*Records:*
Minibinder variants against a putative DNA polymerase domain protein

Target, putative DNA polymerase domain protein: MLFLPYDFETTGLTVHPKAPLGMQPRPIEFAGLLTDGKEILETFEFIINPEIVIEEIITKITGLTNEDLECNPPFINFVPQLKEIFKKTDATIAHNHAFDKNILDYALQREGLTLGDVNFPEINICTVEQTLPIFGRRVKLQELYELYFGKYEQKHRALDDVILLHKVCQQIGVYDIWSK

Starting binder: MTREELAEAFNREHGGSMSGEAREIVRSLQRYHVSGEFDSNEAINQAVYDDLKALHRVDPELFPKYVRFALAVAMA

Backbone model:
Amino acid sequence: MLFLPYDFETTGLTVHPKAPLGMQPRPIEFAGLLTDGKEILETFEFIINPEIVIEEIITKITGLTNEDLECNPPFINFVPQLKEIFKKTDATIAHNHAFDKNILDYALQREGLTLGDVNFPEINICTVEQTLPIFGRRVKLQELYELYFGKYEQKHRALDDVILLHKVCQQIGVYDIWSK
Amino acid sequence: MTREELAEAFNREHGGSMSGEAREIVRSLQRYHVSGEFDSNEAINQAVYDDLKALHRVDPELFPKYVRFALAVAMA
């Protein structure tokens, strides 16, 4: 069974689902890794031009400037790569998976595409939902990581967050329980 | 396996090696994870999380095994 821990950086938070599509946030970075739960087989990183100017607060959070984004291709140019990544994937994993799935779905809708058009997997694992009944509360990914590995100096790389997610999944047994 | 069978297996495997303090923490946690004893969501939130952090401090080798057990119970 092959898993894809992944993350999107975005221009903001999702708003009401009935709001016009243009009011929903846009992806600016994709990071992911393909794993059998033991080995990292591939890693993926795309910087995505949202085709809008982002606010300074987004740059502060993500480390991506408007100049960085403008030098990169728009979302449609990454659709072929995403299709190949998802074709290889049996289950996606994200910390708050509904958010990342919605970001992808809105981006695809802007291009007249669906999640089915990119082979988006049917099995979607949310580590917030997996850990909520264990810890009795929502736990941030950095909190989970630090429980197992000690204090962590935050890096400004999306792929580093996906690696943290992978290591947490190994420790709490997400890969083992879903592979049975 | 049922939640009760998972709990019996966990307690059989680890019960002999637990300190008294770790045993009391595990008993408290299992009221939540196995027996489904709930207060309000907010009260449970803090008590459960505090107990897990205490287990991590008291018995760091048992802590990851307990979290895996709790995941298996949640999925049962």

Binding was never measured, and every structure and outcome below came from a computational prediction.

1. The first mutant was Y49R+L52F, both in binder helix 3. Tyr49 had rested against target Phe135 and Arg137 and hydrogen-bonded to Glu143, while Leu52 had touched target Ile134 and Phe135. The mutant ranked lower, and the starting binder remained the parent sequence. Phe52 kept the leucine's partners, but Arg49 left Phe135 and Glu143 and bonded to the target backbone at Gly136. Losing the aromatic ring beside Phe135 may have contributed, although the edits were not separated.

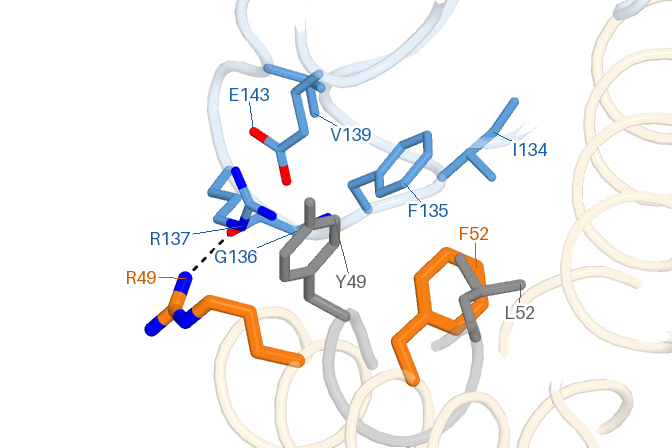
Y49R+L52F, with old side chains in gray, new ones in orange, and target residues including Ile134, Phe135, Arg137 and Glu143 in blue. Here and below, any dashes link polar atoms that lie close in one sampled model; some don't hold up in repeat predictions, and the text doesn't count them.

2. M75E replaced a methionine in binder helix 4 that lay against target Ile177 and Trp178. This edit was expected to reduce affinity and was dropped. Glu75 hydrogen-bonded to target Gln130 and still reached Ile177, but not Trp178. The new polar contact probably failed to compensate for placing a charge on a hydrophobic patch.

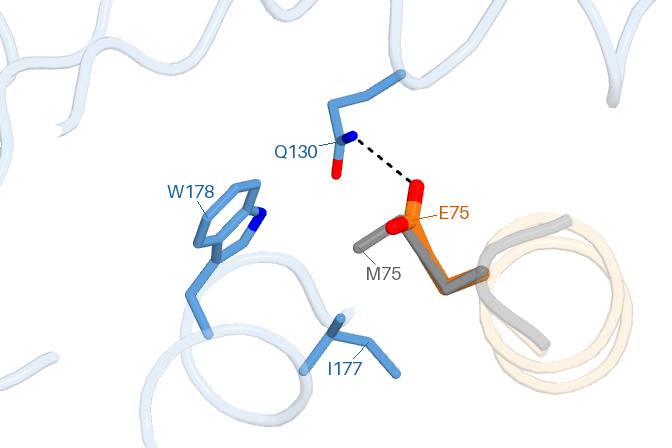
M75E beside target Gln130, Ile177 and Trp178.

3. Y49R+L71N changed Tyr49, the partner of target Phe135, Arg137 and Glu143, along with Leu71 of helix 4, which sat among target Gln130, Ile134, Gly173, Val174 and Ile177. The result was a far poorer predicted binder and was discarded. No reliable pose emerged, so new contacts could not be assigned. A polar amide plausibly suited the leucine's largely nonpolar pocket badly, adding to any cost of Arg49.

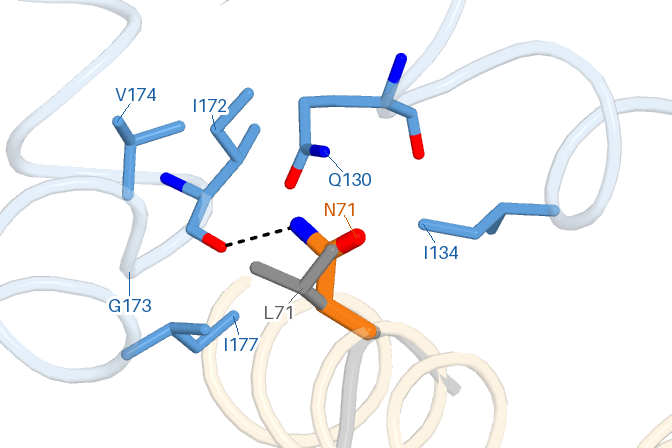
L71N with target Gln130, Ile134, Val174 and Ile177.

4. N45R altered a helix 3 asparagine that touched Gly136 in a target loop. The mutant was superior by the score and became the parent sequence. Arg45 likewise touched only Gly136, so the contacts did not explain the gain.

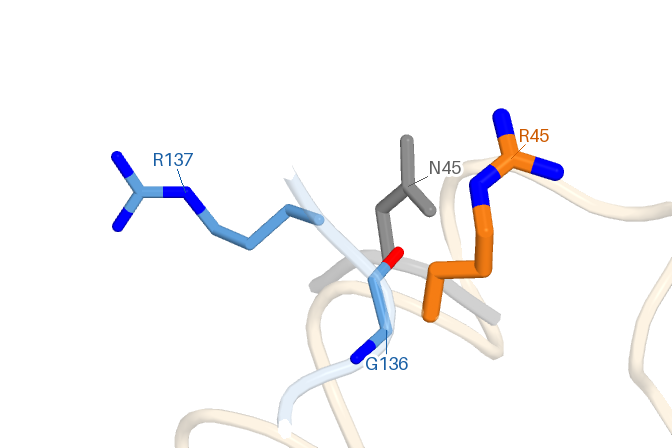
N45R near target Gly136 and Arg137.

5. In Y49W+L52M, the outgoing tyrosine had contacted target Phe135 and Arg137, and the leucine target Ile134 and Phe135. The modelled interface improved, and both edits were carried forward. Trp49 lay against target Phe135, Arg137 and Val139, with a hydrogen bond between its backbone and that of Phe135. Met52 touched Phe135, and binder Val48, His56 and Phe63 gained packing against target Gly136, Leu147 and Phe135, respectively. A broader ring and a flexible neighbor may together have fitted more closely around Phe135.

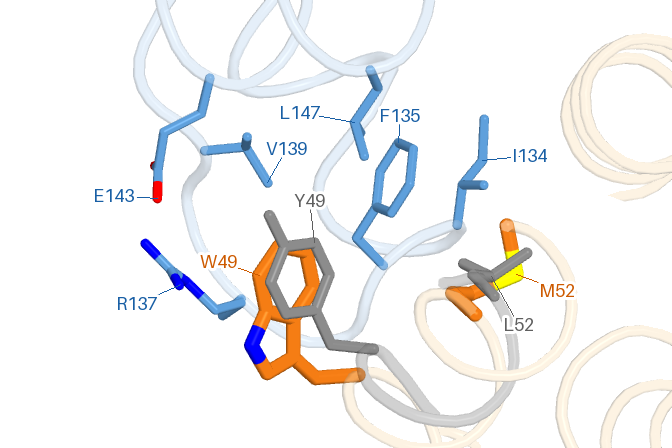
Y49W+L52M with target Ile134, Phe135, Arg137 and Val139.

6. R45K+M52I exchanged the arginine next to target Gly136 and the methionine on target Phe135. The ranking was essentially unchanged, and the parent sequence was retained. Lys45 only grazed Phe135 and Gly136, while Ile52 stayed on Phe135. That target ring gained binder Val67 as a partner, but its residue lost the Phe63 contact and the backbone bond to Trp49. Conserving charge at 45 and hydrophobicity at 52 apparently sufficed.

*Exercise objective:*
Without any of the pictures, reproduce the listing above exactly.

*Solution for this task:*
Minibinder variants against a putative DNA polymerase domain protein

Target, putative DNA polymerase domain protein: MLFLPYDFETTGLTVHPKAPLGMQPRPIEFAGLLTDGKEILETFEFIINPEIVIEEIITKITGLTNEDLECNPPFINFVPQLKEIFKKTDATIAHNHAFDKNILDYALQREGLTLGDVNFPEINICTVEQTLPIFGRRVKLQELYELYFGKYEQKHRALDDVILLHKVCQQIGVYDIWSK

Starting binder: MTREELAEAFNREHGGSMSGEAREIVRSLQRYHVSGEFDSNEAINQAVYDDLKALHRVDPELFPKYVRFALAVAMA

Backbone model:
Amino acid sequence: MLFLPYDFETTGLTVHPKAPLGMQPRPIEFAGLLTDGKEILETFEFIINPEIVIEEIITKITGLTNEDLECNPPFINFVPQLKEIFKKTDATIAHNHAFDKNILDYALQREGLTLGDVNFPEINICTVEQTLPIFGRRVKLQELYELYFGKYEQKHRALDDVILLHKVCQQIGVYDIWSK
Amino acid sequence: MTREELAEAFNREHGGSMSGEAREIVRSLQRYHVSGEFDSNEAINQAVYDDLKALHRVDPELFPKYVRFALAVAMA
């Protein structure tokens, strides 16, 4: 069974689902890794031009400037790569998976595409939902990581967050329980 | 396996090696994870999380095994 821990950086938070599509946030970075739960087989990183100017607060959070984004291709140019990544994937994993799935779905809708058009997997694992009944509360990914590995100096790389997610999944047994 | 069978297996495997303090923490946690004893969501939130952090401090080798057990119970 092959898993894809992944993350999107975005221009903001999702708003009401009935709001016009243009009011929903846009992806600016994709990071992911393909794993059998033991080995990292591939890693993926795309910087995505949202085709809008982002606010300074987004740059502060993500480390991506408007100049960085403008030098990169728009979302449609990454659709072929995403299709190949998802074709290889049996289950996606994200910390708050509904958010990342919605970001992808809105981006695809802007291009007249669906999640089915990119082979988006049917099995979607949310580590917030997996850990909520264990810890009795929502736990941030950095909190989970630090429980197992000690204090962590935050890096400004999306792929580093996906690696943290992978290591947490190994420790709490997400890969083992879903592979049975 | 049922939640009760998972709990019996966990307690059989680890019960002999637990300190008294770790045993009391595990008993408290299992009221939540196995027996489904709930207060309000907010009260449970803090008590459960505090107990897990205490287990991590008291018995760091048992802590990851307990979290895996709790995941298996949640999925049962």

Binding was never measured, and every structure and outcome below came from a computational prediction.

1. The first mutant was Y49R+L52F, both in binder helix 3. Tyr49 had rested against target Phe135 and Arg137 and hydrogen-bonded to Glu143, while Leu52 had touched target Ile134 and Phe135. The mutant ranked lower, and the starting binder remained the parent sequence. Phe52 kept the leucine's partners, but Arg49 left Phe135 and Glu143 and bonded to the target backbone at Gly136. Losing the aromatic ring beside Phe135 may have contributed, although the edits were not separated.

Y49R+L52F, with old side chains in gray, new ones in orange, and target residues including Ile134, Phe135, Arg137 and Glu143 in blue. Here and below, any dashes link polar atoms that lie close in one sampled model; some don't hold up in repeat predictions, and the text doesn't count them.

2. M75E replaced a methionine in binder helix 4 that lay against target Ile177 and Trp178. This edit was expected to reduce affinity and was dropped. Glu75 hydrogen-bonded to target Gln130 and still reached Ile177, but not Trp178. The new polar contact probably failed to compensate for placing a charge on a hydrophobic patch.

M75E beside target Gln130, Ile177 and Trp178.

3. Y49R+L71N changed Tyr49, the partner of target Phe135, Arg137 and Glu143, along with Leu71 of helix 4, which sat among target Gln130, Ile134, Gly173, Val174 and Ile177. The result was a far poorer predicted binder and was discarded. No reliable pose emerged, so new contacts could not be assigned. A polar amide plausibly suited the leucine's largely nonpolar pocket badly, adding to any cost of Arg49.

L71N with target Gln130, Ile134, Val174 and Ile177.

4. N45R altered a helix 3 asparagine that touched Gly136 in a target loop. The mutant was superior by the score and became the parent sequence. Arg45 likewise touched only Gly136, so the contacts did not explain the gain.

N45R near target Gly136 and Arg137.

5. In Y49W+L52M, the outgoing tyrosine had contacted target Phe135 and Arg137, and the leucine target Ile134 and Phe135. The modelled interface improved, and both edits were carried forward. Trp49 lay against target Phe135, Arg137 and Val139, with a hydrogen bond between its backbone and that of Phe135. Met52 touched Phe135, and binder Val48, His56 and Phe63 gained packing against target Gly136, Leu147 and Phe135, respectively. A broader ring and a flexible neighbor may together have fitted more closely around Phe135.

Y49W+L52M with target Ile134, Phe135, Arg137 and Val139.

6. R45K+M52I exchanged the arginine next to target Gly136 and the methionine on target Phe135. The ranking was essentially unchanged, and the parent sequence was retained. Lys45 only grazed Phe135 and Gly136, while Ile52 stayed on Phe135. That target ring gained binder Val67 as a partner, but its residue lost the Phe63 contact and the backbone bond to Trp49. Conserving charge at 45 and hydrophobicity at 52 apparently sufficed.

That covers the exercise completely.